I remember a garlic flavor before, but you wouldn’t give samples of that one. Why?
Well, certain flavors require me to put in a lot of time and effort into making them. And that was one of those things where everybody wanted to taste it. And I don’t want to just give out samples of it to everyone so that they can just taste it, because it ends up being that I give out more samples than I sell.

And you kind of make people fully commit that way.
Right, and it sort of forces people to step out of their comfort zones and try something different. And people who already do that sort of thing know it’s going to be good.

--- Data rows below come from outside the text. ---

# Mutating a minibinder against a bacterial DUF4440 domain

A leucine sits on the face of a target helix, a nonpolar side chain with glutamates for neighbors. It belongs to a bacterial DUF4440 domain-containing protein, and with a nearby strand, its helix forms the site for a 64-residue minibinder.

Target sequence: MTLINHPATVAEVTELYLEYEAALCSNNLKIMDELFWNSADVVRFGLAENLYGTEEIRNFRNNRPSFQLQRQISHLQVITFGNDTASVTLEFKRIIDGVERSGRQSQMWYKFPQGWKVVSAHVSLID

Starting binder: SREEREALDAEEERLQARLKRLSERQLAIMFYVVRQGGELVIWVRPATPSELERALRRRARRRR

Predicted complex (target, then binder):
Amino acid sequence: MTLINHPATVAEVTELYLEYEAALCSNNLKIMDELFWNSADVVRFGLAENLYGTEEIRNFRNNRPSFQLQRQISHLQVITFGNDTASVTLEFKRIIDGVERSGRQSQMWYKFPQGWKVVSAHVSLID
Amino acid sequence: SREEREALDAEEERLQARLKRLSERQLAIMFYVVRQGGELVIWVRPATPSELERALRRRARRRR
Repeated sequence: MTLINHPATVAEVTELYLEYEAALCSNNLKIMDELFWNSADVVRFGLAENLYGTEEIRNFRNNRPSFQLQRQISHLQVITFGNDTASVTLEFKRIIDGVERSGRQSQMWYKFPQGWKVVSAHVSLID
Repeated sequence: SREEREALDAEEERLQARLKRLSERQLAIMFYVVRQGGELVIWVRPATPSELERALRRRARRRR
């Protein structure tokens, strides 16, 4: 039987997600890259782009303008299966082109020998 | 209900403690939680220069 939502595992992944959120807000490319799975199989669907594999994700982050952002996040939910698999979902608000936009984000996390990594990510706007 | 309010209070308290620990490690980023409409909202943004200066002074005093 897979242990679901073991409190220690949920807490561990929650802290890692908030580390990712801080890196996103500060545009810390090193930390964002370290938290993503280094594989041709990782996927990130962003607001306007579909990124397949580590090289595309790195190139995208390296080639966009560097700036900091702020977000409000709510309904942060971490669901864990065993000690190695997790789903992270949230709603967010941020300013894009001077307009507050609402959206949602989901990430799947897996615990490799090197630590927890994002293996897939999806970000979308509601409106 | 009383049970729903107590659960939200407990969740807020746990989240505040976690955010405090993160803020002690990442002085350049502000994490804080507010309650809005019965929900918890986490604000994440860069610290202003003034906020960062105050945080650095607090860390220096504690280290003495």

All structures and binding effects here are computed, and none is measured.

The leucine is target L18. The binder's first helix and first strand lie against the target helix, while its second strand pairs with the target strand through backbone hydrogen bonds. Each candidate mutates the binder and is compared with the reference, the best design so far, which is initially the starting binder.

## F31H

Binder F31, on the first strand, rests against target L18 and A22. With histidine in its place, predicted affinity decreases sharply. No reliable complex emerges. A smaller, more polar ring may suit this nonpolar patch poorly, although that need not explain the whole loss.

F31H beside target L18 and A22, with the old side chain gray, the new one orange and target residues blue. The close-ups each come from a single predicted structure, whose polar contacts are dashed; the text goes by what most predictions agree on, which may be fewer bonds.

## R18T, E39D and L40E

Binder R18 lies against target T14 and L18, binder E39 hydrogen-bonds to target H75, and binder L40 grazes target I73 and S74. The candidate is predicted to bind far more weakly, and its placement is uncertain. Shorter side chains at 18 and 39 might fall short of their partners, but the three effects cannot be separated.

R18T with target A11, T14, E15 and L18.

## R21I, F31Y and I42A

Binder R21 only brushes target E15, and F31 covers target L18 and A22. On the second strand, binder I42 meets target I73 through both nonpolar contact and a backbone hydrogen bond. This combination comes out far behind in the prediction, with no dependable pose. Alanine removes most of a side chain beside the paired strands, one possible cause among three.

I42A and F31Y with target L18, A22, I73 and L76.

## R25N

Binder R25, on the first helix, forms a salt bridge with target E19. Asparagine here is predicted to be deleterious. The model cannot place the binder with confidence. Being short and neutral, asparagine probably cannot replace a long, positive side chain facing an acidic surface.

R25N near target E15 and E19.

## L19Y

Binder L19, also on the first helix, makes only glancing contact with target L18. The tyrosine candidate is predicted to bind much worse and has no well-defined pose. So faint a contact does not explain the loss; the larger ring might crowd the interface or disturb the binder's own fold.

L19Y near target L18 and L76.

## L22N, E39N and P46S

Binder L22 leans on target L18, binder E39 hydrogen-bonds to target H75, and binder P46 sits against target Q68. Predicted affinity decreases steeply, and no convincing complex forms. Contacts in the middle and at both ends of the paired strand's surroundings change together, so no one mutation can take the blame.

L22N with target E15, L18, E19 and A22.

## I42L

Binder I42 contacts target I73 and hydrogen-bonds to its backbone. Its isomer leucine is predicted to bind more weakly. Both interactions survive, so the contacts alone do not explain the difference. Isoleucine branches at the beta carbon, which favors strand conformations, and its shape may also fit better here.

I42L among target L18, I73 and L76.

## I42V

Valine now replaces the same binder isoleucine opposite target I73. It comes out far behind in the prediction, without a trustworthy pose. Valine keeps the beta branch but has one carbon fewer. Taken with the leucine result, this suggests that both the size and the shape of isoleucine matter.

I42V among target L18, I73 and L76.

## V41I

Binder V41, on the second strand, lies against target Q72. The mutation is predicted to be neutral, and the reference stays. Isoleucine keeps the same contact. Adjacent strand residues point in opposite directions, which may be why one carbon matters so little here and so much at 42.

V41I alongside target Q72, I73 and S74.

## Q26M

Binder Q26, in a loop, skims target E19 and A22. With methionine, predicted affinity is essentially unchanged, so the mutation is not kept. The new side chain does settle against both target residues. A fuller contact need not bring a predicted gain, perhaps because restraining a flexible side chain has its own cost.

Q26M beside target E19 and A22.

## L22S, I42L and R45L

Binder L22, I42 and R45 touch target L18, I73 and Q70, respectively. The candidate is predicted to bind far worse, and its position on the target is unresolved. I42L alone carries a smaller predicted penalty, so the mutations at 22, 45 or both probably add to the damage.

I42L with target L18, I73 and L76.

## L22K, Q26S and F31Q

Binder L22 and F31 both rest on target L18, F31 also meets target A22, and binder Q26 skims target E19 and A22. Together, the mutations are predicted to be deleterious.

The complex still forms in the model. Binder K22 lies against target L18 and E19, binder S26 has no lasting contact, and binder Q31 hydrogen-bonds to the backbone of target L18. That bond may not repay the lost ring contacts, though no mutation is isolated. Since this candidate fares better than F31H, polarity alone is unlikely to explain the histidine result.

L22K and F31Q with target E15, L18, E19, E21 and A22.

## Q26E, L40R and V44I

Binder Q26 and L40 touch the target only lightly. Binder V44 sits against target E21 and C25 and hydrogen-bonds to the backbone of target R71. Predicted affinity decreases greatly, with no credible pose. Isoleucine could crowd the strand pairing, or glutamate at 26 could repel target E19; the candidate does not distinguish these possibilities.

What’s an example of the lengths you have gone to in order to create a flavor? You forage sometimes, right?
Yeah, I have definitely harvested wild guava, strawberry guava, and lilikoi by going on hikes.

How do you come up with names like the green sorbet called The Incredible Hulk?
I had one called the Dirty Diaper that was vanilla ice cream with brownie chunks and fudge and caramel swirl. That one sold really quick because people just like the name of it. A lot of my marketing is creative wording. I get my names from personal likes and concepts.

There’s art on the walls, and maybe the ice cream is an art form too.
The connection between it all is just creativity. Creation. Even though they are from different realms, all of it comes from inspiration.

Why should people come to Wing?
People should come to Wing to get ice cream.

Okay, why should they come here instead of another ice cream shop in Honolulu?
The variety of flavors; there’s always going to be something different here. And for the experience of the shop itself.

Does any of your mixed background come into what you do?
Yeah, even with the nostalgia, I’ll make stuff from my childhood that I want to revisit and turn into an ice cream flavor.

For example?
Right now we have li hing mango, which is like the signature shop flavor. I used to eat that all the time as a kid, so that’s one of the first things I made. I even make a li hing ice cake, which is something I used to get every day for 50 cents from the corner store. That sort of died out and you couldn’t find it anywhere, so I brought it back. Free for the skateboarding team. To be on the team you have to do a unique trick inside the shop.

What kind of interesting people do you get coming in here?
Speaking of the ice cake, a lot of the homeless or poor people around here that somehow get some money come for the ice cake or shave ice, which is $2. They look kind of gnarly, but they are fairly harmless.

Have you purposely used the shop for anything else?
I did have a music show a couple times for First Fridays. I was thinking about doing that again. Also, I’m probably gonna have my grand opening two years after opening, for Chinese New Year in February, so I’ll probably be giving out free stuff.

Do you put on art shows?
One homeless guy did. He isn’t exactly a Chinatown regular, but he is definitely crazy.

OK, I’ll have two scoops of that guy’s favorite flavor.